Photobleaching difference absorption spectra of human cone pigments: quantitative analysis and comparison to other methods.

Four human cone pigment apoproteins were expressed by transfection of human tissue culture cells with the corresponding complementary DNA clones. Following reconstitution of the cone pigments by incubation with 11-cis retinal, photobleaching difference absorption spectra were obtained for the blue pigment, the green pigment, and two polymorphic variants of the red pigment. These spectra were analyzed to determine the wavelengths of maximal absorbance and the bandwidths. The recombinant cone pigment spectra were compared to human cone spectral sensitivities and cone pigment absorption spectra determined by microspectrophotometry, single-cell electrophysiology, reflection densitometry, electroretinography, and psychophysical color and brightness matching.

Absorption spectra of the hybrid pigments responsible for anomalous color vision.

Unequal homologous recombination events between green and red cone pigment genes produce the red-green or green-red hybrid pigment genes found in many individuals with variant color vision. Photobleaching difference absorption spectroscopy of hybrid pigments produced in cultured cells shows that the spectral sensitivity of each hybrid pigment is intermediate between the parental green and red pigment sensitivities. Amino acids encoded by exons 2, 3, 4, and 5 produce spectral shifts at the wavelength of maximal absorbance of 0 to 4, 0 to 4, 3 to 4, and 15 to 21 nanometers, respectively, the exact value depending on the identities of amino acids elsewhere in the hybrid.

A locus control region adjacent to the human red and green visual pigment genes.

Deletion of sequences 5' of the human red and green pigment gene array results in blue cone monochromacy, a disorder in which both red and green cone function are absent. To test whether these sequences are required for transcription of the adjacent visual pigment genes in cone photoreceptors, we produced transgenic mice carrying sequences upstream of the red and green pigment genes fused to a beta-galactosidase reporter. The patterns of transgene expression indicate that the human sequences direct expression to both long and short wave-sensitive cones in the mouse retina and that a region between 3.1 kb and 3.7 kb 5' of the red pigment gene transcription initiation site is essential for expression. Sequences within this region are highly conserved among humans, mice, and cattle, even though the latter two species have only a single visual pigment gene at this locus. These experiments suggest a model in which an interaction between the conserved 5' region and either the red or the green pigment gene promoter determines which of the two genes a given cone expresses.

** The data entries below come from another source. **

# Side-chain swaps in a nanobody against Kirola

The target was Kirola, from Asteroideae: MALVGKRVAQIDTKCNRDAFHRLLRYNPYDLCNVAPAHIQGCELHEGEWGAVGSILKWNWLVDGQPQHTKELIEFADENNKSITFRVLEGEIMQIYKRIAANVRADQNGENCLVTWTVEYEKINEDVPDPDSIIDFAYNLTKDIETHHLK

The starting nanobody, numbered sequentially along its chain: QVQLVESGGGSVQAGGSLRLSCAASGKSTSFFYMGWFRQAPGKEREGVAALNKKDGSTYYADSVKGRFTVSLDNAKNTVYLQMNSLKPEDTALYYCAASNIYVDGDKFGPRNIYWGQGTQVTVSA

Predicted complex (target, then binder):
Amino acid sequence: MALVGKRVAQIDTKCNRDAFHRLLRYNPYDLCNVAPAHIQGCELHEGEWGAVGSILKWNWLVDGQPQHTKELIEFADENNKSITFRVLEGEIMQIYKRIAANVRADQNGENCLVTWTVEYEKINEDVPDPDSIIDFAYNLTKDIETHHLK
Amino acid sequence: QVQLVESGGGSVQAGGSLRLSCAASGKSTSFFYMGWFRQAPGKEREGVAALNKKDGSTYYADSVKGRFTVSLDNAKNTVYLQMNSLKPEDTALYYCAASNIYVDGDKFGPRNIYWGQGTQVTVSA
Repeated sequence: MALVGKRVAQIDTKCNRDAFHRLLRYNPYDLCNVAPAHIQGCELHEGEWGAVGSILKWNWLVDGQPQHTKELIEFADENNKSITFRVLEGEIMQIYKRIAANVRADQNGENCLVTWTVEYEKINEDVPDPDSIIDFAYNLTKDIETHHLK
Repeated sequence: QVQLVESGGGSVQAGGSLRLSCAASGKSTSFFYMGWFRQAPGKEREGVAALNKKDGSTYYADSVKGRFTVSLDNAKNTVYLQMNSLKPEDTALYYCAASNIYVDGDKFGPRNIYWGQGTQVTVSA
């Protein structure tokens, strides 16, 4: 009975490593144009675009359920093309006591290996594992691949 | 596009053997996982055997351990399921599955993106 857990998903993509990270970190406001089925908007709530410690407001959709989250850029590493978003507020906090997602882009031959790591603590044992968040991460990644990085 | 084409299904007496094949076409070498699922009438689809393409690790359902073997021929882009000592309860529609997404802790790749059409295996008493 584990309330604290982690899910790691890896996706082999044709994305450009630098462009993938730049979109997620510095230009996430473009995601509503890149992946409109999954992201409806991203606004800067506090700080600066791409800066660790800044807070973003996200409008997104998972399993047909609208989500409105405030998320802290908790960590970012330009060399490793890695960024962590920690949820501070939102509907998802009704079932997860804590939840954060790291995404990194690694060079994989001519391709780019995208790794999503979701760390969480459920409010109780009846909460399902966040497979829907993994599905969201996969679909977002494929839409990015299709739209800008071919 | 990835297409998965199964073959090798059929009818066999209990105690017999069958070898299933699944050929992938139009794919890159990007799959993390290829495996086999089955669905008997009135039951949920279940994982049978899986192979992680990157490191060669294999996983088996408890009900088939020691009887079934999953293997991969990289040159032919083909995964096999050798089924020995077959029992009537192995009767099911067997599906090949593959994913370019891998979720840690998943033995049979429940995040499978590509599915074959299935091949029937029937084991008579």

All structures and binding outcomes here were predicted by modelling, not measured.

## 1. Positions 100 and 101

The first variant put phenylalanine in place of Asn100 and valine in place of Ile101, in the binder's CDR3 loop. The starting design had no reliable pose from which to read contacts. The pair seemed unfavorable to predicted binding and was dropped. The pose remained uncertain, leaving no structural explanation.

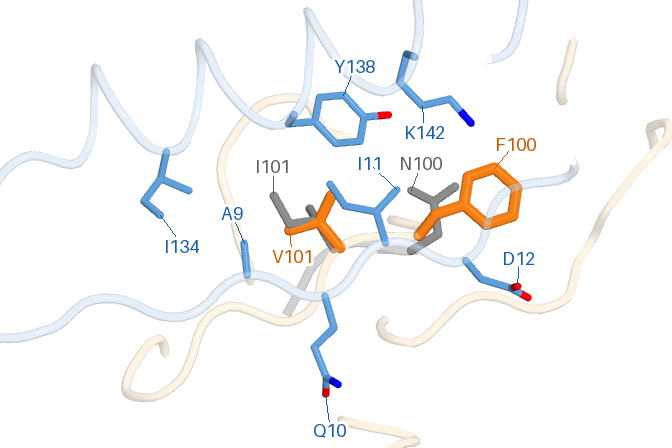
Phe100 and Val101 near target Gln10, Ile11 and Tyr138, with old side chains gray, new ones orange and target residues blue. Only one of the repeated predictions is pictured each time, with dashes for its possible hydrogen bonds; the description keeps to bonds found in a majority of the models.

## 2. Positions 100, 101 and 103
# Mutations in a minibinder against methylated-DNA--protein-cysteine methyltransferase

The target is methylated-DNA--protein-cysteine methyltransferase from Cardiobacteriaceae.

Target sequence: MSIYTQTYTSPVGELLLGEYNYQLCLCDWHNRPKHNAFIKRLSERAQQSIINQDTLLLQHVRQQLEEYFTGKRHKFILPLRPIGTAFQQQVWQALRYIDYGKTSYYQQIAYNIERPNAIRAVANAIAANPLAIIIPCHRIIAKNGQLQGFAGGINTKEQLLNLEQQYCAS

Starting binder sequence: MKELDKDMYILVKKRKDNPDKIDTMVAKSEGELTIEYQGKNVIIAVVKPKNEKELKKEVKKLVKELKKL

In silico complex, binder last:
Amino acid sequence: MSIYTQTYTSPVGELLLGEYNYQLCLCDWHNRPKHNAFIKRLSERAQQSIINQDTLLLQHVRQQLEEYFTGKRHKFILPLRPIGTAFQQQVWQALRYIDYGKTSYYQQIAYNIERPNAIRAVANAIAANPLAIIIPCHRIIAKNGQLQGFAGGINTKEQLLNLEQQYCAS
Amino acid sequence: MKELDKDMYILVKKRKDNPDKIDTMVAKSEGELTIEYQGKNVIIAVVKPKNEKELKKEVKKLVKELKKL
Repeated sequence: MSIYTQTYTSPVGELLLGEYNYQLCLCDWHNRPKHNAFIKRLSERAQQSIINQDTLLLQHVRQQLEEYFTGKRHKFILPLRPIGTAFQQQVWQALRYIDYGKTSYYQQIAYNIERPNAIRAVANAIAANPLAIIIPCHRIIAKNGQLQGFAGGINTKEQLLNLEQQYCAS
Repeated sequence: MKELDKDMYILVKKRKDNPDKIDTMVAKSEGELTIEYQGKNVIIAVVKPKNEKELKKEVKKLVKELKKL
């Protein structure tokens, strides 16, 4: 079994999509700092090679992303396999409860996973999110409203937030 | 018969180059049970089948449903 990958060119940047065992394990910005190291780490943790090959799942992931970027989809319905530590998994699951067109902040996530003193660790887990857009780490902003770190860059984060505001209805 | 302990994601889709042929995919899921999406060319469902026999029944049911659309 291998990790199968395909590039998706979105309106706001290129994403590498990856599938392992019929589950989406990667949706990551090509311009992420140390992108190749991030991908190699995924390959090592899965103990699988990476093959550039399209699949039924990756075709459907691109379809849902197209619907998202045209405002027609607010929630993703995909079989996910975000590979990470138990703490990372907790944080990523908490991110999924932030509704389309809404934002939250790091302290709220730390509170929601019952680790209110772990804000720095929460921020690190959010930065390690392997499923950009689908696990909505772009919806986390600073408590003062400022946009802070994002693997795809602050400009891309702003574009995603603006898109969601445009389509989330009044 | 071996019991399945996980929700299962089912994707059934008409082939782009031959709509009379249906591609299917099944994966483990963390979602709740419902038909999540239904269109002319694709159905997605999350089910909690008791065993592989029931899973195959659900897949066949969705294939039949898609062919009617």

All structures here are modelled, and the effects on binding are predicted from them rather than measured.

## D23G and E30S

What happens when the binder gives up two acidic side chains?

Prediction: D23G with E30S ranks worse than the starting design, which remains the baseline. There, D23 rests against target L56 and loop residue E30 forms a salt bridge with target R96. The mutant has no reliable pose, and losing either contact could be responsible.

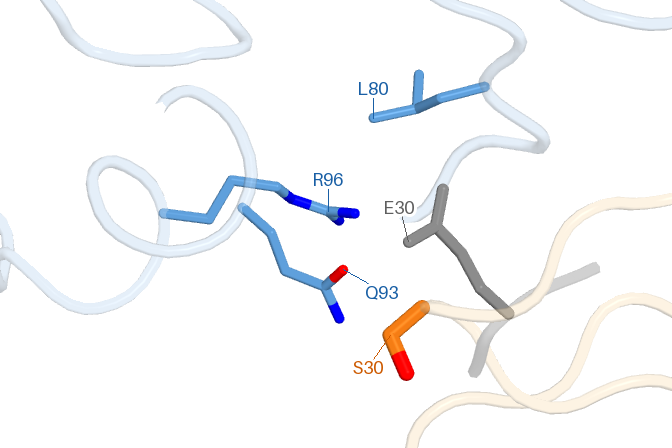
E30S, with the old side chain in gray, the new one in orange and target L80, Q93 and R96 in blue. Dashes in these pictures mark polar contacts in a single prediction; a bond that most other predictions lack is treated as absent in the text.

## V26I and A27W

Absorption spectra of human cone pigments.

Human colour vision is mediated by three light-sensitive pigments, each found in a different cone-cell type. The absorption spectra of the human cone pigments have been sought for over a century using techniques such as psychophysical colour matching, reflection densitometry, electroretinography, single-cell action spectra and, most directly, microspectrophotometry. We report here a direct determination of the human cone pigment photobleaching difference absorption spectra after the production of each cone pigment apoprotein in tissue culture cells transfected with the corresponding complementary DNA clones. The mean values for the wavelength of maximal absorption are 426 nm for the blue pigment, 530 nm for the green pigment, and 552 nm and 557 nm for two polymorphic variants of the red pigment.